The research, commissioned by a coalition of trade and other industry associations, presents a critical analysis of how the equity market data business and fee structures of Europe’s largest exchanges (Deutsche Börse, Euronext, LSEG, Nasdaq Nordics and SIX Swiss Exchange Ltd) have evolved and how it stifles growth and innovation.
Thomas Richter, CEO of the German Investment Funds Association, BVI, said: “Asset managers are legally forced to use stock market prices, benchmarks, credit ratings, and other data from third-party providers. Because of the existing oligopoly market structures with only a few providers per segment, there is a case for competition law authorities. We call for an EU data vendor act that regulates the commercial behaviour of these entities. Because if we don’t, the already considerable cost pressure in the fund industry will intensify even further – also to the disadvantage of the consumers.”

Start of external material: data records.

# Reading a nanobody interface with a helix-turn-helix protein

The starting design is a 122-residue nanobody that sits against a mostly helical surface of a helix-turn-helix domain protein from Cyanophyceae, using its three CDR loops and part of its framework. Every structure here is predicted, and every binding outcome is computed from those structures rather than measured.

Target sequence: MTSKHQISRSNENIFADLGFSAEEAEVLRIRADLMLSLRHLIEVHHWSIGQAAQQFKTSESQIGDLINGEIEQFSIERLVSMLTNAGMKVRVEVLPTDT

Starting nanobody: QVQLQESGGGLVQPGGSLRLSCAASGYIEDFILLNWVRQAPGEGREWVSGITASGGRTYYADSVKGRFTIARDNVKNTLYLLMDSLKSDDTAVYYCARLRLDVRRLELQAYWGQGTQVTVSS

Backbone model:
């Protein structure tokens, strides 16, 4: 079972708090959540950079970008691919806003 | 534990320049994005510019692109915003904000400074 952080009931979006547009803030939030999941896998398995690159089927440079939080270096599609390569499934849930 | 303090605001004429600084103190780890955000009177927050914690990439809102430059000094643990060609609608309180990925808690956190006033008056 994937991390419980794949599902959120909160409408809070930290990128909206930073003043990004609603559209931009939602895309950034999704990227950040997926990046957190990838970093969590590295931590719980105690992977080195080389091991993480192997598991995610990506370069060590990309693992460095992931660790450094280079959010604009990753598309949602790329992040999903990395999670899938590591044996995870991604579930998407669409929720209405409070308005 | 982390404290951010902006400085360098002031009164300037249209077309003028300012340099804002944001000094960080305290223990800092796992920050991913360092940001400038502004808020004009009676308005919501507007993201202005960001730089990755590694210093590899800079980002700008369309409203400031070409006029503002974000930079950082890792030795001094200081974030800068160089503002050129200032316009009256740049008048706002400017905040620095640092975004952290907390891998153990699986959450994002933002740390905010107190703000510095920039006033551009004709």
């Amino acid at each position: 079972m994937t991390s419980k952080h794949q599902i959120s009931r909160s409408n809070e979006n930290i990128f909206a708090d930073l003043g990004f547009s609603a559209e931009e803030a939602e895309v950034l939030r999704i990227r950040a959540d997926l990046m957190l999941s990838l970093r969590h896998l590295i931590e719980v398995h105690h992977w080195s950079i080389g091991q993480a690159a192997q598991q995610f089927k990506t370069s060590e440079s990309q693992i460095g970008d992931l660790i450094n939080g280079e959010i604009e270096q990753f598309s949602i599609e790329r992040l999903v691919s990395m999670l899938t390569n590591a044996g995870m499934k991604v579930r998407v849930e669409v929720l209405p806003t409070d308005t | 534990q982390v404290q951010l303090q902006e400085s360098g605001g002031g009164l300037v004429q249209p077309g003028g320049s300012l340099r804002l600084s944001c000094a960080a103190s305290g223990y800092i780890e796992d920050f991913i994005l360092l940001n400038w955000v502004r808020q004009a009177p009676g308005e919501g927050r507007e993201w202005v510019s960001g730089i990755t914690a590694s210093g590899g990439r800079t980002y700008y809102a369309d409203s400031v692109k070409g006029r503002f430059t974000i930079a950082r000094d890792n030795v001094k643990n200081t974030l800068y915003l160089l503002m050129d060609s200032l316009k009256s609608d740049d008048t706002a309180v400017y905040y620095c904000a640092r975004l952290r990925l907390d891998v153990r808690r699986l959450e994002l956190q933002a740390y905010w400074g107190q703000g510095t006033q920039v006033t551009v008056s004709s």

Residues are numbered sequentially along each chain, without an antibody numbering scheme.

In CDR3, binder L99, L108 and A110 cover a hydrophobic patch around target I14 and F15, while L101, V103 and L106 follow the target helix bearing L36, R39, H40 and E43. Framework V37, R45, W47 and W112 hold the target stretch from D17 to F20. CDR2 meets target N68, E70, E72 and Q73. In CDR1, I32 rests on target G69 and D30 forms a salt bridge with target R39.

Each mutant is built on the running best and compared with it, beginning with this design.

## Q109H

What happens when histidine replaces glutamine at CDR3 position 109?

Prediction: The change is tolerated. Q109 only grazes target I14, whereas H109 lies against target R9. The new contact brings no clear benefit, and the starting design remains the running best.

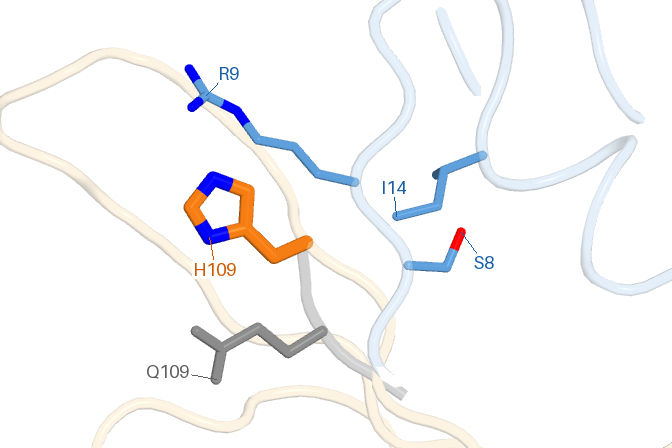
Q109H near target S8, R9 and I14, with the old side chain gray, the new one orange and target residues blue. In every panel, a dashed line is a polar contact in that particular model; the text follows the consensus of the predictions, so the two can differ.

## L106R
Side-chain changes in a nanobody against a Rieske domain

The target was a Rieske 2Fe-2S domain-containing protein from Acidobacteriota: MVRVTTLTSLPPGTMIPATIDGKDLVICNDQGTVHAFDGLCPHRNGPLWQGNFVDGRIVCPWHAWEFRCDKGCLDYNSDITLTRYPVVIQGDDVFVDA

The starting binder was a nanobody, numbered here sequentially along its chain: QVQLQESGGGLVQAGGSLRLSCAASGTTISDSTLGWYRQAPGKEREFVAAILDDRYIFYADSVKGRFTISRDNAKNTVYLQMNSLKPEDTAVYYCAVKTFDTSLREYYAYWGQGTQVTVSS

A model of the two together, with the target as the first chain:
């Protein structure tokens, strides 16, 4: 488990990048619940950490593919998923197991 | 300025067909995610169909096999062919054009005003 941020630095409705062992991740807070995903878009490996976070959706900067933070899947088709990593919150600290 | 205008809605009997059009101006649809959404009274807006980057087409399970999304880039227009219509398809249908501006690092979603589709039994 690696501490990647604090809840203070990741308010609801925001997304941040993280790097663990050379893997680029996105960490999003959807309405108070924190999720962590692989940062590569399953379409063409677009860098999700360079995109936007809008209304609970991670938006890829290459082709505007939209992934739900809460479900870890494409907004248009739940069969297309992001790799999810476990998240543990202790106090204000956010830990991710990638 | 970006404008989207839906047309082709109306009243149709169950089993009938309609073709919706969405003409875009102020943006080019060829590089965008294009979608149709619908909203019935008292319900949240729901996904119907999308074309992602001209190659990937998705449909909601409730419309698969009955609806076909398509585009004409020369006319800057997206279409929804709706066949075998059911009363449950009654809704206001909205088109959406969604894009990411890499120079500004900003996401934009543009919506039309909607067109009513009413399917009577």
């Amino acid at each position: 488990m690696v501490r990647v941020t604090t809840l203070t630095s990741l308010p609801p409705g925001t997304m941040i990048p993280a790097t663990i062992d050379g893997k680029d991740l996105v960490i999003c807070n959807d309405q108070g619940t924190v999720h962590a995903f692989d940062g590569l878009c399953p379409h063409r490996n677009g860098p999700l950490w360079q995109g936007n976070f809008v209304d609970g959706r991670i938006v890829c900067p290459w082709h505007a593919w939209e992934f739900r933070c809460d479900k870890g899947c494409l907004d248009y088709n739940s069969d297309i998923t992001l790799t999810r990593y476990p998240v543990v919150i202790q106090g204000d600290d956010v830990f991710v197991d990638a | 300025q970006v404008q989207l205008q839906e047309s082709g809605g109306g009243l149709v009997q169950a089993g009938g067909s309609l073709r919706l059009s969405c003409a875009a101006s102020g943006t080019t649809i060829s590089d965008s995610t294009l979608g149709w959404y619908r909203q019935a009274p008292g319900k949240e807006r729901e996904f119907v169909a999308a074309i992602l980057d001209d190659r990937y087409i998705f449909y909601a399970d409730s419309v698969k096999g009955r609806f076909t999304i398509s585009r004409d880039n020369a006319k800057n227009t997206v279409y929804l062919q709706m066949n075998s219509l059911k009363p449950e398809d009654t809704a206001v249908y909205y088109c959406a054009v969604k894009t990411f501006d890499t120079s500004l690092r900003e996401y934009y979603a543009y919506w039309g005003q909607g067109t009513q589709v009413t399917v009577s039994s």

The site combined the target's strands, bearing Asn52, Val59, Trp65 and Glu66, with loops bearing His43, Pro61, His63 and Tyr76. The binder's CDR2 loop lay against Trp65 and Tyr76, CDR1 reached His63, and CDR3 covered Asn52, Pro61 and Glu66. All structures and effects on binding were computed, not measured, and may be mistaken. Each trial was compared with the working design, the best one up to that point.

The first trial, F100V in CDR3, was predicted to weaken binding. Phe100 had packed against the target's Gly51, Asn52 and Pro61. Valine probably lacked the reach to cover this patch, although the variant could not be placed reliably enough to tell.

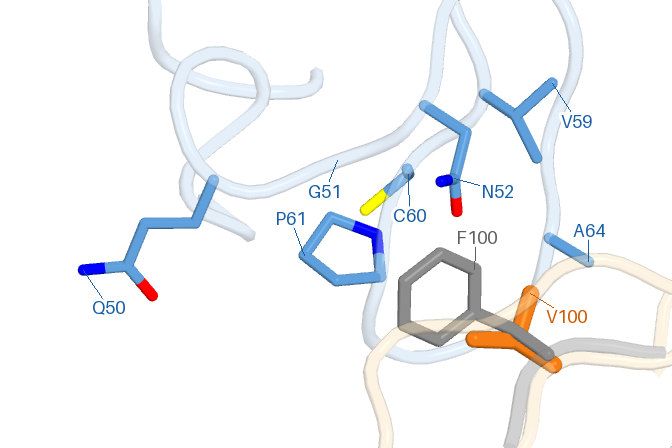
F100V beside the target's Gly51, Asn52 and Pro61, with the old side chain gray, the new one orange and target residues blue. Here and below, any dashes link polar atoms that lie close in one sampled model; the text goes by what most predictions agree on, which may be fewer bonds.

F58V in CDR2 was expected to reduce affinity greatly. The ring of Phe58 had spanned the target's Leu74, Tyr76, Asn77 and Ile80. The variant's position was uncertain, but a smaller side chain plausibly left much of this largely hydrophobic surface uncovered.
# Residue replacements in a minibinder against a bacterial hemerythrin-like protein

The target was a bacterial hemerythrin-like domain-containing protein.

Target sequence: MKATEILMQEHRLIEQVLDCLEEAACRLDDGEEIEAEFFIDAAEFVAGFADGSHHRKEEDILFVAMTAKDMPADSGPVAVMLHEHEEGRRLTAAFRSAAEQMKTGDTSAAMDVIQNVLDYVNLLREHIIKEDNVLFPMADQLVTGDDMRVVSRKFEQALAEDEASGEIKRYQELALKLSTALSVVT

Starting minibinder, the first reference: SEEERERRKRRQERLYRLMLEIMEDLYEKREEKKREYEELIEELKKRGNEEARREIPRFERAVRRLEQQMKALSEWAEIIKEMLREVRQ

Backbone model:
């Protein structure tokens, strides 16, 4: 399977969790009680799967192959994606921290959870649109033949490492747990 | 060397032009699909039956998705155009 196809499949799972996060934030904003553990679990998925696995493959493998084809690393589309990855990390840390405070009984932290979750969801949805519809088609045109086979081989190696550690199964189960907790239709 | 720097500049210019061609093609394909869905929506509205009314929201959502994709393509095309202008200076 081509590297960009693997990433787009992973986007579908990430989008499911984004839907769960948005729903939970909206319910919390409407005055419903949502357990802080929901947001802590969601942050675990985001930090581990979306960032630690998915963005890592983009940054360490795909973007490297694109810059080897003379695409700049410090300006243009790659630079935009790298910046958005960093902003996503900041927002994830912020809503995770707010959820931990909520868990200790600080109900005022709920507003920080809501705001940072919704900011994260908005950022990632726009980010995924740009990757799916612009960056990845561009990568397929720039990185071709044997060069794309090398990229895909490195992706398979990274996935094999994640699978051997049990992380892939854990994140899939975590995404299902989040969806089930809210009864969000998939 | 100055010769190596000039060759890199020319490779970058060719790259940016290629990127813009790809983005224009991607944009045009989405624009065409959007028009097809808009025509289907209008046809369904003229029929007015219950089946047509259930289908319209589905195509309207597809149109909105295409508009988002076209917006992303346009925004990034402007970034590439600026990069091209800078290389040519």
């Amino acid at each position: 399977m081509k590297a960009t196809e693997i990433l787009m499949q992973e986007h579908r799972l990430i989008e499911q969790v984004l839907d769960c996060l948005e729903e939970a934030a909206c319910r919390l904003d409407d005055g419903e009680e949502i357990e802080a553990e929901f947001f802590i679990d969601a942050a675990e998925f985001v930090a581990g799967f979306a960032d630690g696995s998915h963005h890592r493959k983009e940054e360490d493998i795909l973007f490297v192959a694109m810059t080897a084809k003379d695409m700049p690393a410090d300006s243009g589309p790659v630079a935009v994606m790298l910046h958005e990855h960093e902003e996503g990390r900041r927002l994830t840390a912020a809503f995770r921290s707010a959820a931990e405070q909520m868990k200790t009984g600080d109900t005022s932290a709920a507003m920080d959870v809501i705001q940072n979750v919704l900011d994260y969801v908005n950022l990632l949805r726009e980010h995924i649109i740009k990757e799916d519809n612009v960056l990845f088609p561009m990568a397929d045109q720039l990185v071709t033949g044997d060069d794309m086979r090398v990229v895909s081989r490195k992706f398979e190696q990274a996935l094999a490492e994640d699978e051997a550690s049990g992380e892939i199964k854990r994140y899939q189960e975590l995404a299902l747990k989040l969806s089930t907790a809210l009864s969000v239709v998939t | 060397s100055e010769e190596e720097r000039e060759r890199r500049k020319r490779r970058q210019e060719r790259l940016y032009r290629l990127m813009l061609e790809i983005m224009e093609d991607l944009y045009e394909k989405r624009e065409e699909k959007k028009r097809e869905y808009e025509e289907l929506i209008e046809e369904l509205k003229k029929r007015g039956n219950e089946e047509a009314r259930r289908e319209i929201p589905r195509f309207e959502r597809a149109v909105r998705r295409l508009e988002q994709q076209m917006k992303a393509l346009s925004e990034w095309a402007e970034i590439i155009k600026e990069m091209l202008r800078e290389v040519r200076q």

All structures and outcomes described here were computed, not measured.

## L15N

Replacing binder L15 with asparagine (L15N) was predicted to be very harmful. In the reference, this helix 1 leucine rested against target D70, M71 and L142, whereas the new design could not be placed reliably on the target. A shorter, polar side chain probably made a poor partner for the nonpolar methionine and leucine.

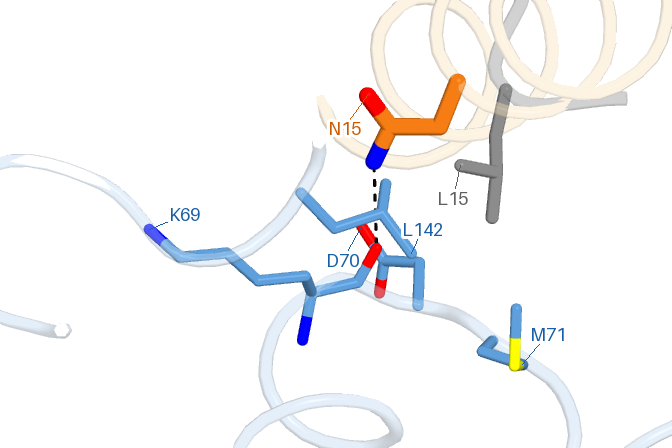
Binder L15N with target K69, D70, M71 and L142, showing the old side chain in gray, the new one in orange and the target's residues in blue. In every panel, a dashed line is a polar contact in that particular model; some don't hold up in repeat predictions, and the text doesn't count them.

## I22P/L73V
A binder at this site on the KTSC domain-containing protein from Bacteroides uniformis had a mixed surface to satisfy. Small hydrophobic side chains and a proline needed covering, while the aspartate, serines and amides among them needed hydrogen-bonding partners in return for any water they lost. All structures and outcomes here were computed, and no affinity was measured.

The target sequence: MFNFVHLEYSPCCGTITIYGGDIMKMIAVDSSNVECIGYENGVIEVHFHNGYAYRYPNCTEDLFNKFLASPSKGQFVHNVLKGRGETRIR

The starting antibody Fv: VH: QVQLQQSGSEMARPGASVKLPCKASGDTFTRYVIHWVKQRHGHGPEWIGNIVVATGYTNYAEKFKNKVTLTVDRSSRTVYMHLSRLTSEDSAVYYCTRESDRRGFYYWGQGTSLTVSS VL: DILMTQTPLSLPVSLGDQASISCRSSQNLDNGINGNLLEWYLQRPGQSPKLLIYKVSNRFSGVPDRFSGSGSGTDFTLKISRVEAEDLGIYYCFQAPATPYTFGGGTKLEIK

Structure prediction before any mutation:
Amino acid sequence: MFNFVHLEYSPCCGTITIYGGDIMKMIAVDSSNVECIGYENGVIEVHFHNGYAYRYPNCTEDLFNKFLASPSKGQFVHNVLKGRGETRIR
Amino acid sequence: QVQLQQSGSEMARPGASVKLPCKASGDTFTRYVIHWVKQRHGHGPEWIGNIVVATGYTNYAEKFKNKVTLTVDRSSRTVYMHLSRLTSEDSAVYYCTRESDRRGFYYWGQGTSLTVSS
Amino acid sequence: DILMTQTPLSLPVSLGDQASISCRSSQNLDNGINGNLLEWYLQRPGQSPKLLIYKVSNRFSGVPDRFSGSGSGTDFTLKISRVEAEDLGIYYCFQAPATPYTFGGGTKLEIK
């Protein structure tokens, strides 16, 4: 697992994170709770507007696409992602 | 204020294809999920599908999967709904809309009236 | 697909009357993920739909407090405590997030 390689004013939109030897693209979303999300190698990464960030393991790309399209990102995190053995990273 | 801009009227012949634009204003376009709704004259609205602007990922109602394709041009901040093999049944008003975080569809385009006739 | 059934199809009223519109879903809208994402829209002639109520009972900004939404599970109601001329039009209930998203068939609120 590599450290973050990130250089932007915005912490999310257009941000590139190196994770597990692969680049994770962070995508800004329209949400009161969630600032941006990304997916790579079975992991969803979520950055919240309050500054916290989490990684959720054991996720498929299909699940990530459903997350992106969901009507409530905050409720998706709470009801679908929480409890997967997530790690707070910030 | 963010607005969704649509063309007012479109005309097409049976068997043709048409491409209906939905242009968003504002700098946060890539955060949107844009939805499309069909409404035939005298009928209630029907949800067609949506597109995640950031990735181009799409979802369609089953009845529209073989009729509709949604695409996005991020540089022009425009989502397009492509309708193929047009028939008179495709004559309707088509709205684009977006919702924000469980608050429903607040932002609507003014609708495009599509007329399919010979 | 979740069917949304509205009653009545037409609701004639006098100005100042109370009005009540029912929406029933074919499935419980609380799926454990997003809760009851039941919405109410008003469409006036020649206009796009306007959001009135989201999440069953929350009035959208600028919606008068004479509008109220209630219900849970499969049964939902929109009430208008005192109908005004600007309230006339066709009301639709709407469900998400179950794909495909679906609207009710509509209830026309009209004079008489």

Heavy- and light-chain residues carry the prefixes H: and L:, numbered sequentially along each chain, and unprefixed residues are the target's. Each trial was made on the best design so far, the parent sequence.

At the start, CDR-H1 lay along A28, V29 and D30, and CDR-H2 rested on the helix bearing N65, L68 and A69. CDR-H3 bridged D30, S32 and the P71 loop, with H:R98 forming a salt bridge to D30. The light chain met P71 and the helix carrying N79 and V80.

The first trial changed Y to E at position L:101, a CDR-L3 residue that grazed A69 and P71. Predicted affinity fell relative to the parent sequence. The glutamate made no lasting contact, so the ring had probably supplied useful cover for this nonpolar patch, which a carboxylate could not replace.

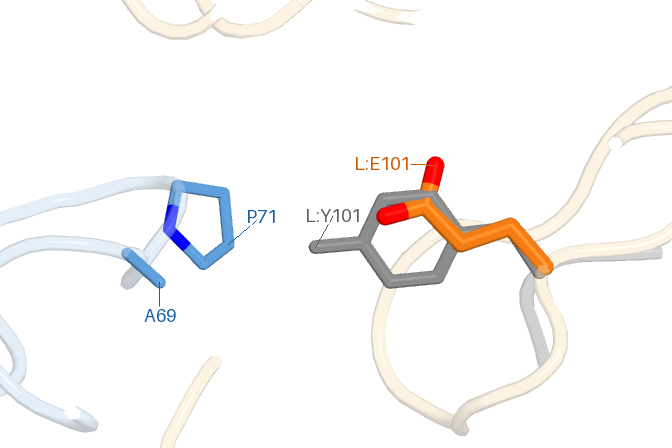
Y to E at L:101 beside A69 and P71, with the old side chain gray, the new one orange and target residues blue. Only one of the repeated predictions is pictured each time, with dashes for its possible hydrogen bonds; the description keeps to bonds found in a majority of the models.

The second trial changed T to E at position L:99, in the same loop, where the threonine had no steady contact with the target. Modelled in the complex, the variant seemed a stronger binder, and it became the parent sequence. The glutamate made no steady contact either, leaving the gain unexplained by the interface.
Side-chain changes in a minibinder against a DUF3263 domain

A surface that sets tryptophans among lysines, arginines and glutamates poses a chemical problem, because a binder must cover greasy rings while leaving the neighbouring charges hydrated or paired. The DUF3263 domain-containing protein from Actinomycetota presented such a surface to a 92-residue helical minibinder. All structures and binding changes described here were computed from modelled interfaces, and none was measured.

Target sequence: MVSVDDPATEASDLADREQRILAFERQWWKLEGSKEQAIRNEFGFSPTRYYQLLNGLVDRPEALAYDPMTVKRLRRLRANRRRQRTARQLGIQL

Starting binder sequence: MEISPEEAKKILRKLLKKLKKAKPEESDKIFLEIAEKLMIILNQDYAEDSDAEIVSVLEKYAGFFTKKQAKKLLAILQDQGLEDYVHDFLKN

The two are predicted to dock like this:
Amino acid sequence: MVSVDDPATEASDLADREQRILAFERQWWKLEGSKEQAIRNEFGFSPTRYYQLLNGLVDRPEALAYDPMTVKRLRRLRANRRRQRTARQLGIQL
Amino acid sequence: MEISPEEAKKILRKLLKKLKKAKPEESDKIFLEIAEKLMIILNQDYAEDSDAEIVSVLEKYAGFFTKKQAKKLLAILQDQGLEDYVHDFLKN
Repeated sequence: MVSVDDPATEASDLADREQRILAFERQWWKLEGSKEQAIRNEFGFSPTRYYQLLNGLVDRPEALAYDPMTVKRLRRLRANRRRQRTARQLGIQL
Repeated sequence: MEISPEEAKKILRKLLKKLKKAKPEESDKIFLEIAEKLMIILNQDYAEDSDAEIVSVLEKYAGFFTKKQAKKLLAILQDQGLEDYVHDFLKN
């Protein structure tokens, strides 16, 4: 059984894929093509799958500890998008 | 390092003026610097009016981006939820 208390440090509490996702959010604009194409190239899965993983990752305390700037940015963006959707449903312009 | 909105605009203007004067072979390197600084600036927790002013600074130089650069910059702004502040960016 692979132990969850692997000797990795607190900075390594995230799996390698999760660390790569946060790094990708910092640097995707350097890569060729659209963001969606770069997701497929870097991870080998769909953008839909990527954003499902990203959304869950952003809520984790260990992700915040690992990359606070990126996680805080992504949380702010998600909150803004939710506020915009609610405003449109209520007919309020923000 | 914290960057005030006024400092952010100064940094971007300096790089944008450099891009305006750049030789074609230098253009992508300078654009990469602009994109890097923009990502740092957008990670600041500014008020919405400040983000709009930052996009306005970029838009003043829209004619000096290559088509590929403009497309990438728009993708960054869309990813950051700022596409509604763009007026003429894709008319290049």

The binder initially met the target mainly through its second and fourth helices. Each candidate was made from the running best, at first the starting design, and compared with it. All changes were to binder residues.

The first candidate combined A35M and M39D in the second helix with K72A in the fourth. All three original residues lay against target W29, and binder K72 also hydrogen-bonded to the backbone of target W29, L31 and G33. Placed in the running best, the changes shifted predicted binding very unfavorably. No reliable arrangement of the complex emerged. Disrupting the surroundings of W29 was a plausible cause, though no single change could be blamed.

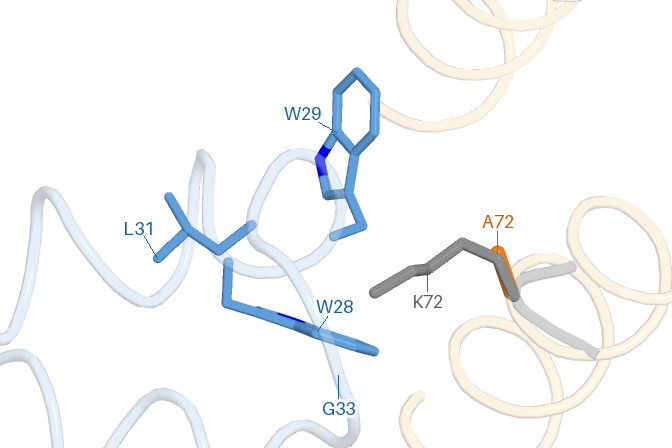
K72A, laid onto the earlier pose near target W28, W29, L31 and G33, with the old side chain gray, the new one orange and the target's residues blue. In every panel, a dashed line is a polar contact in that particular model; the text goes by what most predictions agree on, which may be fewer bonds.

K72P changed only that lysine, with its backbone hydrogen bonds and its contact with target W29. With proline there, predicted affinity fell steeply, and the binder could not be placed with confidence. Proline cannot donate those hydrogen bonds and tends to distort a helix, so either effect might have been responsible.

Tanguy van de Werve, Director General of EFAMA, said: “Competitiveness is high on the policy agenda, including boosting the competitiveness of EU capital markets. Addressing the harmful impact of the oligopoly at the heart of market data access would lower trading costs, encourage new market entrants, and promote innovation. EU capital markets are underperforming their global peers, a trend that has only solidified over the last few years. Tackling high market data costs should be an obvious choice for policymakers looking to reinvigorate European capital markets.”